贾赦又悔又怒,将邢氏身边心腹,包括那俩个通房丫鬟重责数十板,一概撵出。
只留下两个不得意的陪房与邢氏装门面。
就连每月初一十五都不再去正房留宿,从此夫妻失和。
也正是因为此事,邢氏终于明白了她完全不能与贾赦抗衡。
最终沦落成原书中那个就连贾赦想纳鸳鸯为妾,她都事事亲历亲为的邢夫人。
而从此徐碧溪也成了大房的禁忌,再也没人提起。
原来如此。
贾琮恍然大悟,难怪记忆里邢氏看他的眼神隐藏着一份隐隐约约的嫉恨怨毒。
所以,是邢氏下了暗手害得我娘亲早逝?
贾琮追问了一句。
冯妈妈抿抿有些干涩的嘴唇,见房里无人。
方伸出两根手指了指荣禧堂方向:或许,还有她不过,也说不好
那位向来装得跟个菩萨似的
贾琮目光忽然变得幽深。
邢氏跟王氏么?
很好。
他可不是七八岁的孩子,做为一个真正的成年人,他有得是法子跟王氏邢氏打擂台。
时间还有,不急。
那些旧债,他会一笔一笔的收,一个也不放过。
贾琮正想问冯妈妈,昔年到底是件什么惊天旧事,让贾赦一蹶不振,终日萎靡。
只见小翠儿慌里慌张跑进内室:三爷,不好了!老太太打发人来叫你快去!
老爷,太太,二老爷,二太太,琏二爷,东府珍大爷都在荣庆堂上等着你呢!
贾琮立时想起昨夜贾赦对他说过的话,只是没有想到贾赦居然发作的这么快。
冯妈妈,你帮我一个忙。贾琮附在冯妈妈耳边轻轻说了一句话。
冯妈妈噗嗤一笑,依着贾琮的话给他巴掌小脸上重重涂了一层粉,让小翠儿跟着去荣庆堂。
东院虽然新开了临街的黑油大门,从花园里还是有角门与荣禧堂荣庆堂等处相通。
贾琮柱了根拐杖,扶着小翠儿才缓缓走进荣庆堂院门,抬眼便见院中喧闹非常。
黑压压跪满一地人。
昨日勒索徐能跟小翠儿银子的几个门上小厮,齐刷刷被绑在条凳上打板子,口中不住哀嚎。
见贾琮扶着小翠儿进来,连声大喊:三爷,三爷,饶命!
贾琮暗自冷笑,缓步而行,对几个小厮的哀嚎充耳不闻。
他才不会去多管闲事。
这还是贾赦发作的快,不然他也不会轻易饶过这几个不知死活的家伙。
他可不是原来那乌眉皂眼的小透明,由得人蹬鼻子上脸作践。
见贾琮带着小翠儿摇摇晃晃走来,几个才留头的小丫鬟连忙争相上来打帘子。
三爷来了,老太太太太老爷们正等着你呢。
贾琮微觉诧异,低头暗自思忖。
自家那便宜老子究竟在正堂里做了什么惊人之举,能让这些原本见他如无物的丫鬟如此殷勤?

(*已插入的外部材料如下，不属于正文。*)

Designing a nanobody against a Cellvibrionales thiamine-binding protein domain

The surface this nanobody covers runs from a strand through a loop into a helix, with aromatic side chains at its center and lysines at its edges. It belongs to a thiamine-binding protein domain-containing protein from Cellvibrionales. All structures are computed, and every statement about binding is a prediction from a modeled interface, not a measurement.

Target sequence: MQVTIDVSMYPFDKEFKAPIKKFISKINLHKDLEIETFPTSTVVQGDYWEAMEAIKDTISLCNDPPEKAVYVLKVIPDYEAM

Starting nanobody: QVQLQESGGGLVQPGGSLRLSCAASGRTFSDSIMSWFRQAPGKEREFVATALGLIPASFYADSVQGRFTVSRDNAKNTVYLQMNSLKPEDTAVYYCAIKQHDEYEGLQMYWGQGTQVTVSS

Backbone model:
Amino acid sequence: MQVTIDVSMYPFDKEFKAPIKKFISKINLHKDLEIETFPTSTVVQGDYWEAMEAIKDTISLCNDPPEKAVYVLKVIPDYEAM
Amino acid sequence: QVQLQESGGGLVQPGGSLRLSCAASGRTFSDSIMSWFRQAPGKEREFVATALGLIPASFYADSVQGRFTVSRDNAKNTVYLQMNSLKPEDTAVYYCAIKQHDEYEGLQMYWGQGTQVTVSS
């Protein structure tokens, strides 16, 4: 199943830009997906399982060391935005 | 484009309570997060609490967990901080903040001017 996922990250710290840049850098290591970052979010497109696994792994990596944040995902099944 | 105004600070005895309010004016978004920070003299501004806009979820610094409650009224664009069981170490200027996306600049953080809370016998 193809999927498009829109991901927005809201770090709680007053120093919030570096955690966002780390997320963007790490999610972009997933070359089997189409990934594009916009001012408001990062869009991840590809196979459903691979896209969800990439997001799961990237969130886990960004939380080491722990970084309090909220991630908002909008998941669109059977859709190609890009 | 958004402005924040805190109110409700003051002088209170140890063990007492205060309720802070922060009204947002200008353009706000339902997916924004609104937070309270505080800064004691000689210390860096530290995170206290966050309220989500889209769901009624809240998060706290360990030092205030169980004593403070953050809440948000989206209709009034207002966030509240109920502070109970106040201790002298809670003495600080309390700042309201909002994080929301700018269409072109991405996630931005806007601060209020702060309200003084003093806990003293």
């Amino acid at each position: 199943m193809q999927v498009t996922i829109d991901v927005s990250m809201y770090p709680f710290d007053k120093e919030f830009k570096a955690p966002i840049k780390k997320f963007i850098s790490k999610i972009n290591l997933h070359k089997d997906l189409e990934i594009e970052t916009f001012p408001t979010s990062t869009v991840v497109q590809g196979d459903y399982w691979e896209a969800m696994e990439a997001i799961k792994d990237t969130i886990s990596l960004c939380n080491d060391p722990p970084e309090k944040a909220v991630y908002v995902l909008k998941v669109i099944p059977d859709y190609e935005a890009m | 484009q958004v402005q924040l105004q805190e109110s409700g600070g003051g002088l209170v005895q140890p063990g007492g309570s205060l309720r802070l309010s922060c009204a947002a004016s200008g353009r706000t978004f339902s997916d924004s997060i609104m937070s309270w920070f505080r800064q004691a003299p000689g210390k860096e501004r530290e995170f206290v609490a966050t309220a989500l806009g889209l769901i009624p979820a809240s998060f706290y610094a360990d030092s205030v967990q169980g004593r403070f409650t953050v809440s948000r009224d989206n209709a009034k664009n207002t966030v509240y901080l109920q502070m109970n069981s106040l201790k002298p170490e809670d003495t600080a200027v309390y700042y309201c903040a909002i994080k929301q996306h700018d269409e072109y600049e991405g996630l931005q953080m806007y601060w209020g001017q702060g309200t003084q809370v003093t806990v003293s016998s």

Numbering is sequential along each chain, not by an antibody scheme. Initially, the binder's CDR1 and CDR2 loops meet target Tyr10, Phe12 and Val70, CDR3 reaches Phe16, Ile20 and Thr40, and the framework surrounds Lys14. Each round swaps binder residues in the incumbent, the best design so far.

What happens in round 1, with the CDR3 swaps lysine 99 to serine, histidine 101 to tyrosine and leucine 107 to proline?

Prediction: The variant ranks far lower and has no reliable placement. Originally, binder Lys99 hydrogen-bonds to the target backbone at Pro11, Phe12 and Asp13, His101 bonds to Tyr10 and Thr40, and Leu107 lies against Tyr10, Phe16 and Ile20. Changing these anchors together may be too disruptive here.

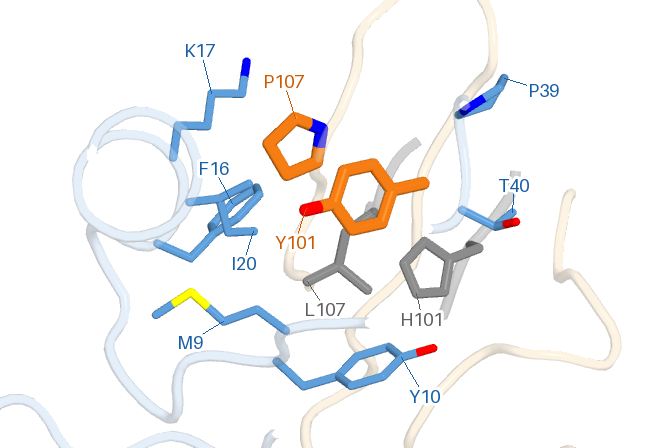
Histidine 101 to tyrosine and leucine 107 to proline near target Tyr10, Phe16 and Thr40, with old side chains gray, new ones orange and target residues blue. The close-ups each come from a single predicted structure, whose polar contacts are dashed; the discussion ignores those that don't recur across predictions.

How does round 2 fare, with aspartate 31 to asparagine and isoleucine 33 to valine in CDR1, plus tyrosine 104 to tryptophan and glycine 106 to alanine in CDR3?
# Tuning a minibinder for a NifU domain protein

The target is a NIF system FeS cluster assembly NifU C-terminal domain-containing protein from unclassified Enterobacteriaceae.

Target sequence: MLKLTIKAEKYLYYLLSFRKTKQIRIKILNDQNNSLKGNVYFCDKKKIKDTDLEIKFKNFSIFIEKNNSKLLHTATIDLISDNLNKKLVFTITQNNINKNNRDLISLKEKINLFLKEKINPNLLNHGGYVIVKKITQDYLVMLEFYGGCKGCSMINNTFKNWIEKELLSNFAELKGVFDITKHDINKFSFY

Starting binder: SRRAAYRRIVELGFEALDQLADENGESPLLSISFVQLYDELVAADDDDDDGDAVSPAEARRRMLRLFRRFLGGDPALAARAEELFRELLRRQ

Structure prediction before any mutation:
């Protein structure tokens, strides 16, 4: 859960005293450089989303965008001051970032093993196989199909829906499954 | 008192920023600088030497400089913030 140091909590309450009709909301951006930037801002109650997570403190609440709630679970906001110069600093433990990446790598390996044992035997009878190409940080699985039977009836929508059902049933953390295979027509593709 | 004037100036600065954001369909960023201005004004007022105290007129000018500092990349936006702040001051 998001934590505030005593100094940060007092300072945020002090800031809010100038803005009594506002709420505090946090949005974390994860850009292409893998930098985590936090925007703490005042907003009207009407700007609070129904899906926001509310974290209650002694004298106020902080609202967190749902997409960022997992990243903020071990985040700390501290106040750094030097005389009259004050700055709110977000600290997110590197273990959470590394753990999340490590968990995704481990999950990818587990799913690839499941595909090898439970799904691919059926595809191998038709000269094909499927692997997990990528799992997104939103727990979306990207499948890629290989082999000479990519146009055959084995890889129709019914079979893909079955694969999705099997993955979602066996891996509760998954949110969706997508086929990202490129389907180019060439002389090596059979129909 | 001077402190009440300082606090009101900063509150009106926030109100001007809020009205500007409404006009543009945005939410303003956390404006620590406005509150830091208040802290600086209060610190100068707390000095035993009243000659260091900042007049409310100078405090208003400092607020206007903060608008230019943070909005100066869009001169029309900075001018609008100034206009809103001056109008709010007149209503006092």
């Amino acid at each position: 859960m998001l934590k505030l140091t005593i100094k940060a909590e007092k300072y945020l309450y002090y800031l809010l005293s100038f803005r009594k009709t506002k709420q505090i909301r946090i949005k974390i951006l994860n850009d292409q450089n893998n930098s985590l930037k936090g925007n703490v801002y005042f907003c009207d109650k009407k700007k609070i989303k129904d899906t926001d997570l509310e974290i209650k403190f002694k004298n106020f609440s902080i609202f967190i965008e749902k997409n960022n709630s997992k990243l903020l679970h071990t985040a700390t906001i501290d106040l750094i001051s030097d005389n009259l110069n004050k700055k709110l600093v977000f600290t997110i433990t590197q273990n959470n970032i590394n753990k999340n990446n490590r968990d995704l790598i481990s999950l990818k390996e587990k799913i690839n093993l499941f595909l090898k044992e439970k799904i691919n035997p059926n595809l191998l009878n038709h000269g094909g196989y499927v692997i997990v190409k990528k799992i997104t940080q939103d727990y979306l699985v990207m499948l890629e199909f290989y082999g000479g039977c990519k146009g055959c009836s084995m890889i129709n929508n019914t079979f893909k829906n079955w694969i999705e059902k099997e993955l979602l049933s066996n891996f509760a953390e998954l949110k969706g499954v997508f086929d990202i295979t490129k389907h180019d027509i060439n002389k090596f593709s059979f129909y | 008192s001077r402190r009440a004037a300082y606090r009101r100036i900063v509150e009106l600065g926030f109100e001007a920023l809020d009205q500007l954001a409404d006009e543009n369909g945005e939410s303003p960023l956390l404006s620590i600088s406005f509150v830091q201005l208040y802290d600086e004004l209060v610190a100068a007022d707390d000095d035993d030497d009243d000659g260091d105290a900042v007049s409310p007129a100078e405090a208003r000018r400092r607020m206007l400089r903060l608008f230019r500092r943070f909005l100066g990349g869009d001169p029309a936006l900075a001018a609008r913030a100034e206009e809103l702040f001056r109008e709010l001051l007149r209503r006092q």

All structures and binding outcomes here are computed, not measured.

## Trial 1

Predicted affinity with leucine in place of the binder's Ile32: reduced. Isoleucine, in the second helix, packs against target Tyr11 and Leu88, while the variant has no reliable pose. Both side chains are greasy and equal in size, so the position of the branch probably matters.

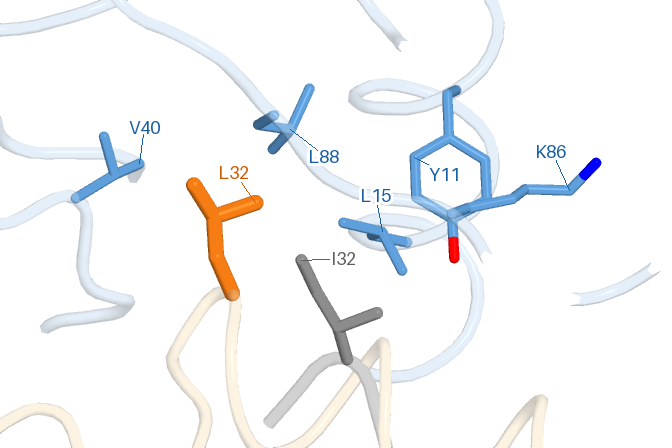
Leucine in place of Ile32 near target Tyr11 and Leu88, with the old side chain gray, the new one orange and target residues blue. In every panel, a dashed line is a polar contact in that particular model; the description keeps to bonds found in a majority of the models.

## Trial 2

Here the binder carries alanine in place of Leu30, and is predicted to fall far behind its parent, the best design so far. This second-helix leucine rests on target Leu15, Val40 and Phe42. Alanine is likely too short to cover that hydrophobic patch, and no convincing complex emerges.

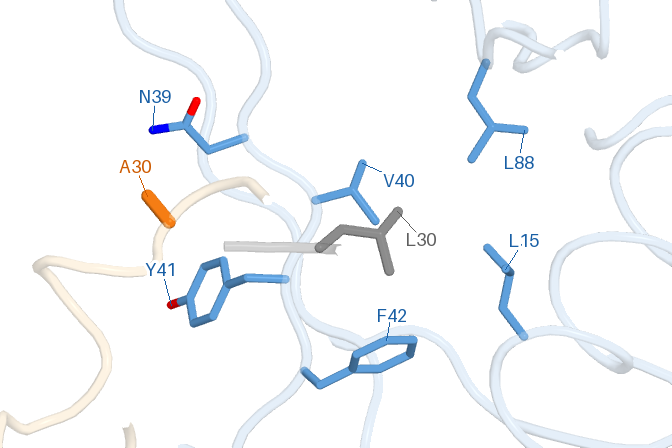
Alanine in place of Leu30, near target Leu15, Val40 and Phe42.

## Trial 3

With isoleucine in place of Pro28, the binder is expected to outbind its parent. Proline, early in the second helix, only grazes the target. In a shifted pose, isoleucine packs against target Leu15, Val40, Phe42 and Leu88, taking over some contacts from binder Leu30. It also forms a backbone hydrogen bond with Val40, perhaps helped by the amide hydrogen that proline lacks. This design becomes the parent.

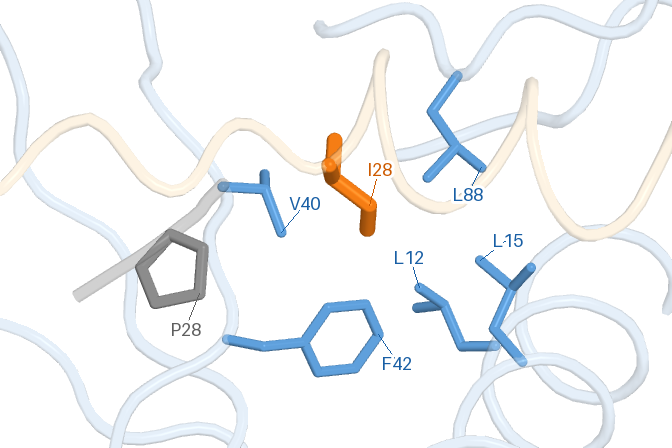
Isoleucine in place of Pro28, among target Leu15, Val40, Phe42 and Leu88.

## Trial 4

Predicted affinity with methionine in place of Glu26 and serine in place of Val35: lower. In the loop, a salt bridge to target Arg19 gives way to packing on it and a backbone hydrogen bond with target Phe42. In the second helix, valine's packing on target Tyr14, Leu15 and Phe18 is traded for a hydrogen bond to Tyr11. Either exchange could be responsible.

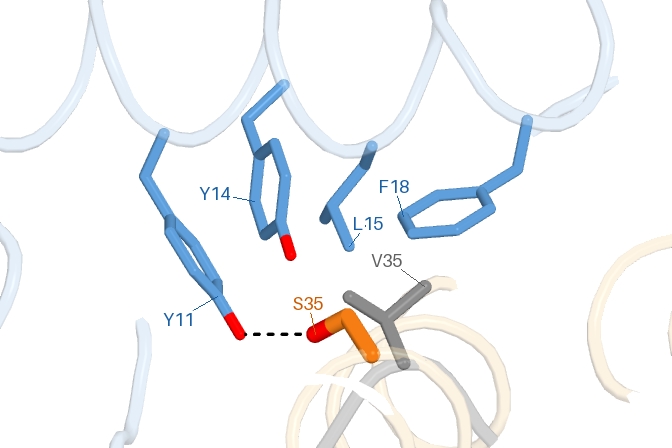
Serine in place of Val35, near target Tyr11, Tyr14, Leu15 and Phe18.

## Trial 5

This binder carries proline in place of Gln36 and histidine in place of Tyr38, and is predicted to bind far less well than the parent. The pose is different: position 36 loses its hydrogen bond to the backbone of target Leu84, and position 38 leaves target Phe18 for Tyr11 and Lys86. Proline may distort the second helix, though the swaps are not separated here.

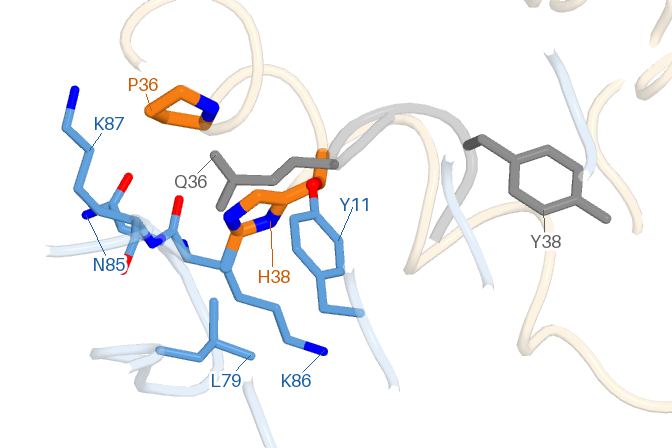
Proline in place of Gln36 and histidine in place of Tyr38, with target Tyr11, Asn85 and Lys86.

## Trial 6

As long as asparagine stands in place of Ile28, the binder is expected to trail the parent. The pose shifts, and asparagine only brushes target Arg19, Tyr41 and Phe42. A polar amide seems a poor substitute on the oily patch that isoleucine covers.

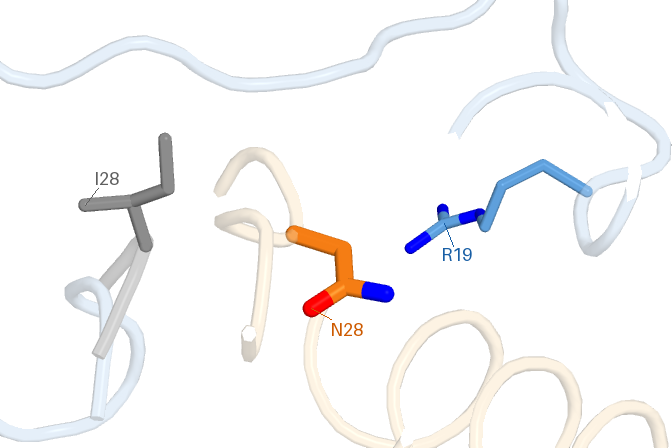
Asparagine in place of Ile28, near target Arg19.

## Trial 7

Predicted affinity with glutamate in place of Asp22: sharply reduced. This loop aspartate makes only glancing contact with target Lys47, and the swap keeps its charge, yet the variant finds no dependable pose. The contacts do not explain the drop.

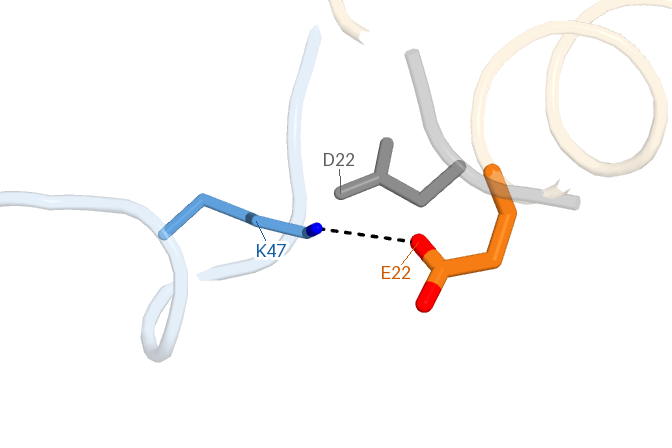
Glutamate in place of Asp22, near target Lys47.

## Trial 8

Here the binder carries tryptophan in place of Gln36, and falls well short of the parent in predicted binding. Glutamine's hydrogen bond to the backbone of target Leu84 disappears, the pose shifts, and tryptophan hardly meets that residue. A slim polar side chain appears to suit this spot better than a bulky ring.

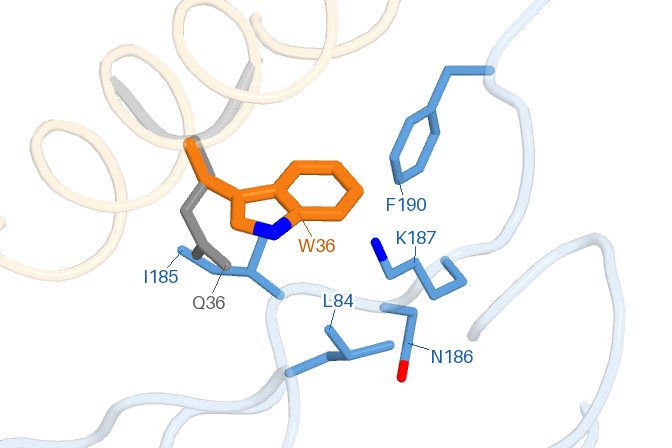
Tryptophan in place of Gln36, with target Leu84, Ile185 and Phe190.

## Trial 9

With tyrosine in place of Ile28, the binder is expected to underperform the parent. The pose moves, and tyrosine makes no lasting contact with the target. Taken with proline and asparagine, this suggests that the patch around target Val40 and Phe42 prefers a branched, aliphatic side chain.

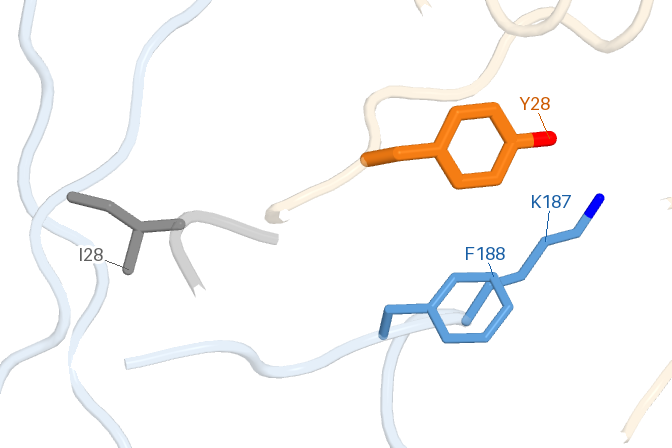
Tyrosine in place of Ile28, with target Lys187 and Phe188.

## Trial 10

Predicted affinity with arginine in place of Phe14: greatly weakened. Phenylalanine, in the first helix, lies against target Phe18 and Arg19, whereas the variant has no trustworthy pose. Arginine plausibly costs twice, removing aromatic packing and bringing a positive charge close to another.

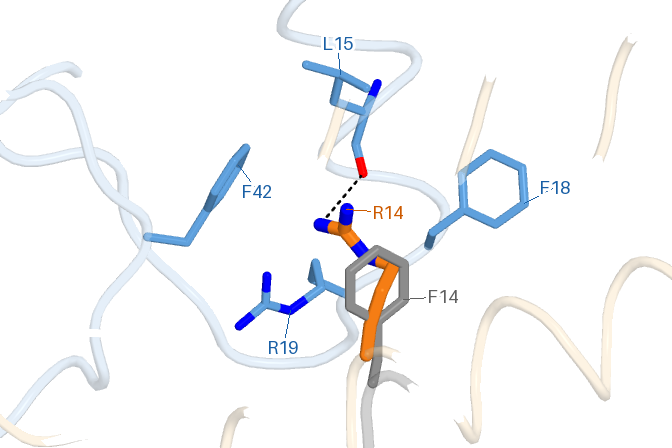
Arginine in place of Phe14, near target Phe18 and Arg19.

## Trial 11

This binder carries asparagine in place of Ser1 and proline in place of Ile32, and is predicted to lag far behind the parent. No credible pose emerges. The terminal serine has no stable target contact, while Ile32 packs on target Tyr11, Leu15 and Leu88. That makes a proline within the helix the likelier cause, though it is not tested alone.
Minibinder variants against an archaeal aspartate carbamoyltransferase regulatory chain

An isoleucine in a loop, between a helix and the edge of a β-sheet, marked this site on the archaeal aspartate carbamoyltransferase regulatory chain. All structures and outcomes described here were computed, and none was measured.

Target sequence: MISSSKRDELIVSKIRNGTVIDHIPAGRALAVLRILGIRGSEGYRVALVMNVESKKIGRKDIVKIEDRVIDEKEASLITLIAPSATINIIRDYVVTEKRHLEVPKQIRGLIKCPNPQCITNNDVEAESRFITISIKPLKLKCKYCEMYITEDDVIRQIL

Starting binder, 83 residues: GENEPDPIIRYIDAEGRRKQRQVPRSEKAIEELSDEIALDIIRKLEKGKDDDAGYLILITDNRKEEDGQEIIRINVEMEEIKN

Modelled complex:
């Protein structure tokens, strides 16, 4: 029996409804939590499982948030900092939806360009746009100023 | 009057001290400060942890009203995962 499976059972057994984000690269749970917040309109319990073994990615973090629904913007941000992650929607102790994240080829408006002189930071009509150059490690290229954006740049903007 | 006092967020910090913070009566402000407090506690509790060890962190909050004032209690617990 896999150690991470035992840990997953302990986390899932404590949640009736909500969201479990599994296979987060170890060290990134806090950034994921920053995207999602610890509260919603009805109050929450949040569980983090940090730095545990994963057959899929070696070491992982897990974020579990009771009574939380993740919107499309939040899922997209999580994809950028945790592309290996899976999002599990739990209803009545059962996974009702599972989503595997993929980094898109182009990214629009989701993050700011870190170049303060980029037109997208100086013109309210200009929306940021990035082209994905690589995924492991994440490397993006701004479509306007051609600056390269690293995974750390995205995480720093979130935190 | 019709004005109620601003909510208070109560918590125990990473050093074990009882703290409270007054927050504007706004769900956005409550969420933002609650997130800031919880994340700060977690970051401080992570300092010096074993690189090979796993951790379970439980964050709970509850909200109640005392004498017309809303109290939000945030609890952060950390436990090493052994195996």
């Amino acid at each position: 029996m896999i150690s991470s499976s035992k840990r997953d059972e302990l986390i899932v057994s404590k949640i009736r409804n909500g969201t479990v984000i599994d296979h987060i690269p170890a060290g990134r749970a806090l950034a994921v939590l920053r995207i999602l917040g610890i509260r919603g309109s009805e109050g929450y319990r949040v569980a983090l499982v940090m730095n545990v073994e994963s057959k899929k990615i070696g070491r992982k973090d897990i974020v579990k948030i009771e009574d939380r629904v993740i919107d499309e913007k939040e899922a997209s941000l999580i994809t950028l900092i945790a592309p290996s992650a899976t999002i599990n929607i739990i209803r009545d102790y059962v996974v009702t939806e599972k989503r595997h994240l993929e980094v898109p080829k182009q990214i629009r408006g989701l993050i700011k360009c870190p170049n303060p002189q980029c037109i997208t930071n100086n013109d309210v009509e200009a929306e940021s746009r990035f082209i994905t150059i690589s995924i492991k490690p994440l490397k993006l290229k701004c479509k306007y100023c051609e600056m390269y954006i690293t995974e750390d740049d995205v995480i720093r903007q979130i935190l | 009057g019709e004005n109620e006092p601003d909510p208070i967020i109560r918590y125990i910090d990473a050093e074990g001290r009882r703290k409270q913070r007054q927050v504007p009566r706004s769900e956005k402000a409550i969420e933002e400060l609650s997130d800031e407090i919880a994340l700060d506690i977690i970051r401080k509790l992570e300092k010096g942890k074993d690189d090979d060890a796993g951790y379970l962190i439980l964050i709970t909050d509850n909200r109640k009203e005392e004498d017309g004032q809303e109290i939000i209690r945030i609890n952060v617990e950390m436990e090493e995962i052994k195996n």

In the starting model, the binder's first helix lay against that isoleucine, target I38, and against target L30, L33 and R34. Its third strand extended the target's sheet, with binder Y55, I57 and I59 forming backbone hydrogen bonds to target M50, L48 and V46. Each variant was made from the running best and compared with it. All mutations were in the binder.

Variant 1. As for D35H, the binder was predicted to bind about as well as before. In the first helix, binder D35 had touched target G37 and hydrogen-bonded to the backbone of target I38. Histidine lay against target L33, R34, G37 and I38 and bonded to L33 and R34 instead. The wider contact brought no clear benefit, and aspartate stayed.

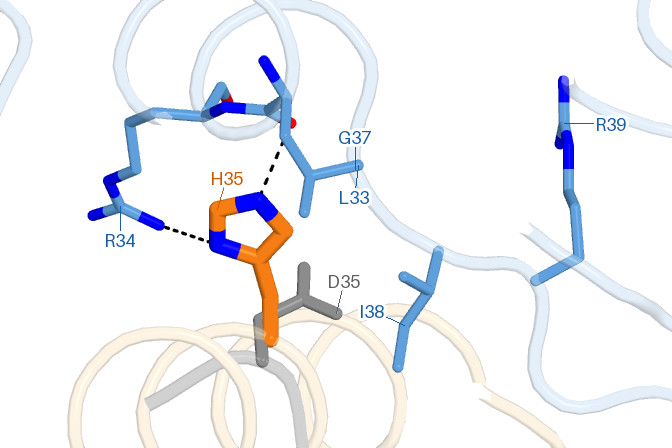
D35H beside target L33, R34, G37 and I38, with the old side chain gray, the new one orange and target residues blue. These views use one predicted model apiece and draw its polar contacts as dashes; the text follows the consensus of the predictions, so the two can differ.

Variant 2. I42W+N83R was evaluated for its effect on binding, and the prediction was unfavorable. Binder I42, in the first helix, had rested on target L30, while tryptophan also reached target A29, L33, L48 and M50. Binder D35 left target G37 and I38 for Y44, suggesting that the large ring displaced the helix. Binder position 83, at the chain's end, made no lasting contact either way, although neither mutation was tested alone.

一边想,一边走进正堂,却扶着小翠儿悄悄站在屏风后倾听端详,暂不入内。
荣庆堂里。
贾母听见院中打人杀狗,喧闹到不堪的境地,气得脸色铁青。
老大,你要打人也好,骂人也好,自回你东院去打去罚,绑来我这闹些什么?
贾赦负手身后,冷然而笑。
东院门上一班六个小厮,两个是赖大的侄子,两个是戴良的兄弟,还有两个是周瑞的亲戚。
我那东院庙小,供不起这几尊大菩萨,可不是只能带来荣庆堂给老太太弟弟弟妹亲眼看看这些好规矩的奴才!
贾母被贾赦一句话堵得差点倒仰:老大,你这是什么意思?
是在怪我老婆子多管闲事?不该派人去东院?
还是怪你弟妹当家手里使出来撒野的奴才?
你也不想想,邢氏那性子可是能主持中馈的人?
堂中气氛霎时凝滞。
被点名的邢氏更是脸色通红,无地自容,垂头一言不发,。